Deutsche Bank (DB) is expected to oust British CEO John Cryan and replace him with the German head of the private and commercial banking division. Germany’s biggest lender has experienced three years of losses.The German weekly news magazine Der Spiegel and business newspaper Handelsblatt said that 47-year-old Christian Sewing would be taking over in May from John Cryan, who has been at the helm since 2015. Sewing is currently a deputy CEO and head of the private and commercial banking division.

The decision is expected to be taken on Sunday evening during a supervisory board meeting called at DB’s Frankfurt headquarters.

Cryan’s five-year contract technically runs until 2020, but media reports suggest that there is a rift over strategy between him and supervisory board chairman Paul Achleitner, who called Sunday’s meeting.

DB declined to comment on the reports but said the Sunday meeting was intended “to discuss the chairmanship and to take a decision the same day.”

The choice of Sewing over investment banking chief Marcus Schenck, who had been tapped as a possible successor to Cryan, indicates a strategic shift toward retail banking in DB’s home market of Germany. Rumors of a change in leadership had been floating for a while.

Sewing began his career at DB as a trainee bank officer before studying at Germany’s banking academies and rising through management. He has been a member of the executive since 2015. In March last year Sewing was appointed deputy CEO alongside Schenck. He has also been working with the head of Germany’s Postbank to integrate the Bonn-based subsidiary into DB’s private and commercial division.

Cryan failed to heal ‘chronic patient’

Cryan’s remit at DB was to restructure and change its pre-2008-financial-crisis image, which saw the German financial powerhouse competing with global investment banking giants. Under Cryan, DB paid billions in fines and compensation to deal with some of the legal threats the bank had been facing.

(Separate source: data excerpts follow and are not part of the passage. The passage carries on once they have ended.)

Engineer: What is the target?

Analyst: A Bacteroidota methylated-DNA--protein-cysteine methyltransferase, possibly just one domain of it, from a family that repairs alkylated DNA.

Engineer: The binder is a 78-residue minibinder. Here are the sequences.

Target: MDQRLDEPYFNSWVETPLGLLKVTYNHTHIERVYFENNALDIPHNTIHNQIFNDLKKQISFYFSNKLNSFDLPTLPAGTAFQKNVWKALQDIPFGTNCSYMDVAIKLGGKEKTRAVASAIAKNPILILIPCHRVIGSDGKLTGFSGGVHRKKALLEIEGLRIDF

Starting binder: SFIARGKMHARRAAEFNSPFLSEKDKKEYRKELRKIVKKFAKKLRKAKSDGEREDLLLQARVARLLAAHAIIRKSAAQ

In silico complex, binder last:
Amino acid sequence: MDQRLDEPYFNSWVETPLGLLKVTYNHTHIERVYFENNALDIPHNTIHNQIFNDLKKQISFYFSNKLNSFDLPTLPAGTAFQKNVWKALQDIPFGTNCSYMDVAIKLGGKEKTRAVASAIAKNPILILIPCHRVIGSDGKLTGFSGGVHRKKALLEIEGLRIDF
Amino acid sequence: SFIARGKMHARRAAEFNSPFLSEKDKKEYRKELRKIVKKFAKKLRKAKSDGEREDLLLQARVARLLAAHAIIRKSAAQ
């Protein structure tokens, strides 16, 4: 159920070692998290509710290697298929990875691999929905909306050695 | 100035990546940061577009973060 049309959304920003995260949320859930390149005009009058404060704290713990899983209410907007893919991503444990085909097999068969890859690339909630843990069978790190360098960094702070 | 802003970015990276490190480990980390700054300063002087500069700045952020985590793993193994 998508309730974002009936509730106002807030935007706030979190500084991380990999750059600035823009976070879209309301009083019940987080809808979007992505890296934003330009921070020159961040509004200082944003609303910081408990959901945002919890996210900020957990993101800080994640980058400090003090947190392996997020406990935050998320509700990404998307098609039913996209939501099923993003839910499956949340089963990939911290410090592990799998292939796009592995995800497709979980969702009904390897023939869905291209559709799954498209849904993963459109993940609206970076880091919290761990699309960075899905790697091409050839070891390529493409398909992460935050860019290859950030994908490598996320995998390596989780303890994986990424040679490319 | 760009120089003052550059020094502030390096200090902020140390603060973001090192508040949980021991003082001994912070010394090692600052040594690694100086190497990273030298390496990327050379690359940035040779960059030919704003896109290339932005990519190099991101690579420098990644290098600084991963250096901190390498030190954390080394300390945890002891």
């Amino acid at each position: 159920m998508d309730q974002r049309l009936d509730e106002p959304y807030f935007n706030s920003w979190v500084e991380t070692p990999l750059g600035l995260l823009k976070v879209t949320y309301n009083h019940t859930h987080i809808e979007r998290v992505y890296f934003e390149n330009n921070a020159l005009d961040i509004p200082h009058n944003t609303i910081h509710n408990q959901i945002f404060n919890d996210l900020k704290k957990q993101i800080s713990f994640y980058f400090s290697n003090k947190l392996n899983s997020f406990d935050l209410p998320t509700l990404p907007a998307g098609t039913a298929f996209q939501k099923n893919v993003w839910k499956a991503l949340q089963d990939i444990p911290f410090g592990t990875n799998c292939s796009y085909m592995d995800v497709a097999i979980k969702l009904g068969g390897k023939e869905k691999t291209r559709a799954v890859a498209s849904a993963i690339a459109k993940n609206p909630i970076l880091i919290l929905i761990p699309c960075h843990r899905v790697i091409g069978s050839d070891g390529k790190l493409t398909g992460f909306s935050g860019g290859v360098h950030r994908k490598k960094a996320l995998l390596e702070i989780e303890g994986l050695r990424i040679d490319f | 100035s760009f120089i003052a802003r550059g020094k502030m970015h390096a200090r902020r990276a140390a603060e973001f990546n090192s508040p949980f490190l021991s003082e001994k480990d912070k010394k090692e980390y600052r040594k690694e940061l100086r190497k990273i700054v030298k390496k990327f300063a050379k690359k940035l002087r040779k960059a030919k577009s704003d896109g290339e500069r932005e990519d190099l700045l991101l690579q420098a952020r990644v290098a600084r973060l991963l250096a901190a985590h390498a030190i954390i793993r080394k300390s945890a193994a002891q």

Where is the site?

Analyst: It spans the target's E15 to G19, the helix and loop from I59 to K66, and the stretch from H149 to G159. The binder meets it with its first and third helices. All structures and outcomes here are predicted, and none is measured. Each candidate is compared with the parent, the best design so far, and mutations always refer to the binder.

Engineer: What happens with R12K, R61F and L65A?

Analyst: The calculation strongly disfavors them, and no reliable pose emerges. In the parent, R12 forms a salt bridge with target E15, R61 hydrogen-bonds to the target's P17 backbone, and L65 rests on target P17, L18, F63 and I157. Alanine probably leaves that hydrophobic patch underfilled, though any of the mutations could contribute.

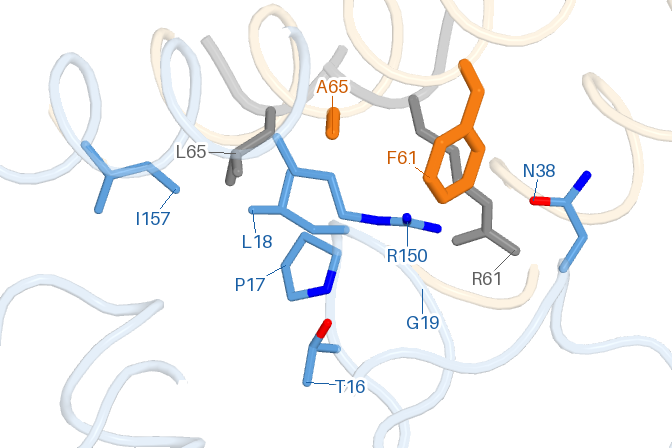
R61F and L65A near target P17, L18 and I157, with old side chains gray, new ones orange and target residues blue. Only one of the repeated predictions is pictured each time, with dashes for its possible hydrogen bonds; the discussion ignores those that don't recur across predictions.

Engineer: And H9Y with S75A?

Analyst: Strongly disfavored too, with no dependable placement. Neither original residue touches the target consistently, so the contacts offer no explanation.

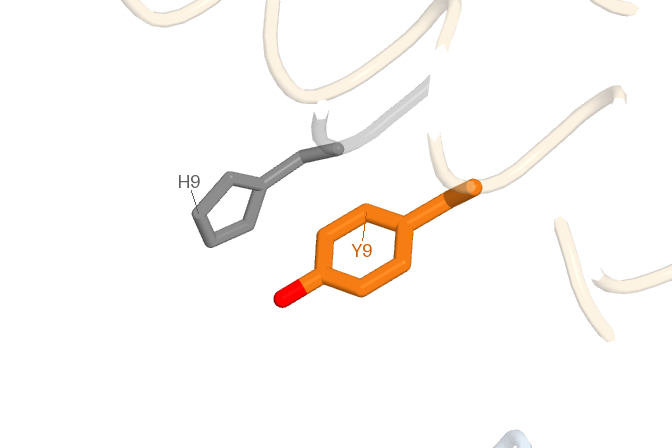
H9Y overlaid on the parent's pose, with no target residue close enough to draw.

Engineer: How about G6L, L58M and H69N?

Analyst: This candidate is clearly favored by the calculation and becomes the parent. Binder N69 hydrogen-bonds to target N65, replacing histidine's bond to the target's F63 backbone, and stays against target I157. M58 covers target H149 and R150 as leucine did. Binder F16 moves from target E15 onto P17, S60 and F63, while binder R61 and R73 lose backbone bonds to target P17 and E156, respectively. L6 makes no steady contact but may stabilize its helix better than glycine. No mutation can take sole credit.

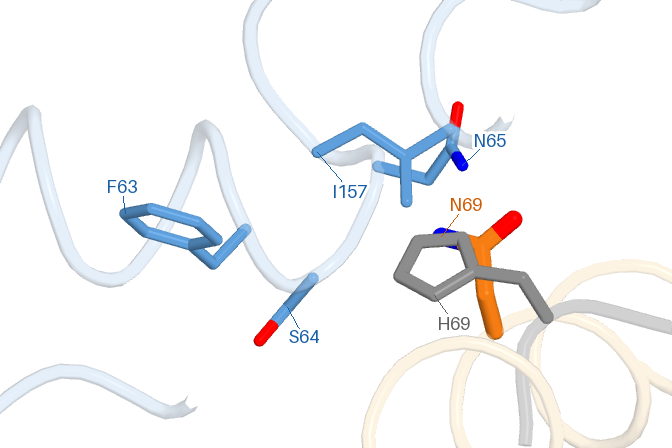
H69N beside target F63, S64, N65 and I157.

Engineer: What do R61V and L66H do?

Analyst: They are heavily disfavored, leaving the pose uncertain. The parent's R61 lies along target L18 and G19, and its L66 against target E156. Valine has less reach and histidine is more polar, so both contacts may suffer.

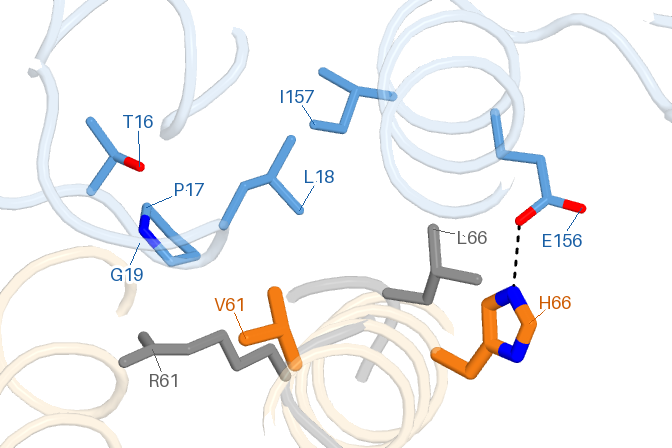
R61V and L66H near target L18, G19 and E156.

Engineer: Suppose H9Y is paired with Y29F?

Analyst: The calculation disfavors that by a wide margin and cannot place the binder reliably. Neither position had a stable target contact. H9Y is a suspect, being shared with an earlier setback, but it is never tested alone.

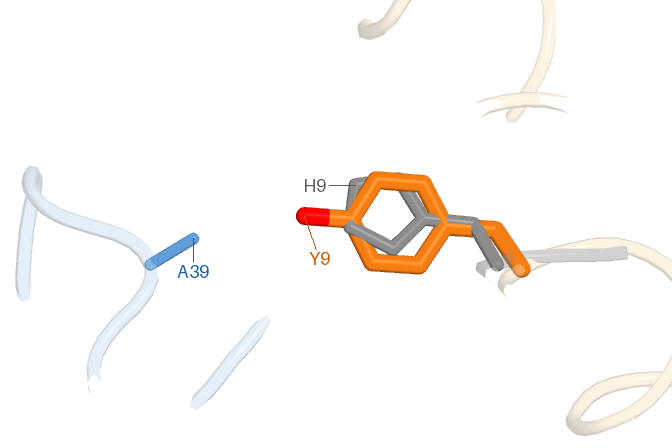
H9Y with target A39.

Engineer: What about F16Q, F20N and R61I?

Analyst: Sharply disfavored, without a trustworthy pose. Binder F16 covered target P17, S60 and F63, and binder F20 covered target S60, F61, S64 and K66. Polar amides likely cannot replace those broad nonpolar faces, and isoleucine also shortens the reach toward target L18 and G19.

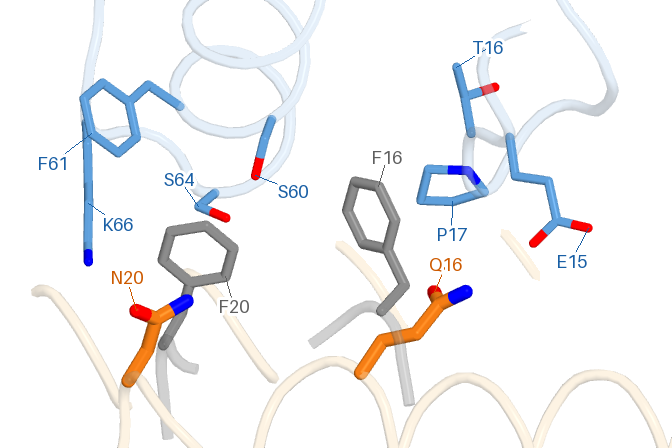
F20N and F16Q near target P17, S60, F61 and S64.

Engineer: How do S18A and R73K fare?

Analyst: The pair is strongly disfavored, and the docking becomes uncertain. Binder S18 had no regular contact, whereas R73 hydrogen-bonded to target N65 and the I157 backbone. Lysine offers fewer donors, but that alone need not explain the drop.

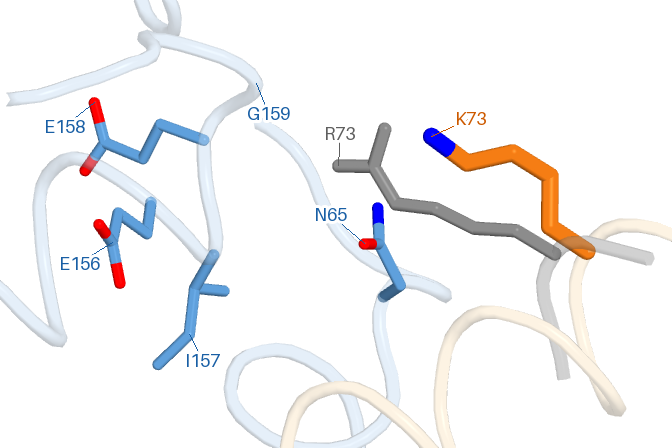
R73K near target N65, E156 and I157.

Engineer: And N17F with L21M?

John Cryan acknowledged in a letter to employees last month while fighting to keep his position that “the financial results have so far not been what all of us would want them to be.” He was referring to an unexpected €751 million ($904 million) loss reported for 2017 as well as a massive fall in the value of its shares.

Regardless of who fills the leadership position, Handelsblatt wrote last month that DB remained “what it was when Cryan took the helm: a chronic patient”.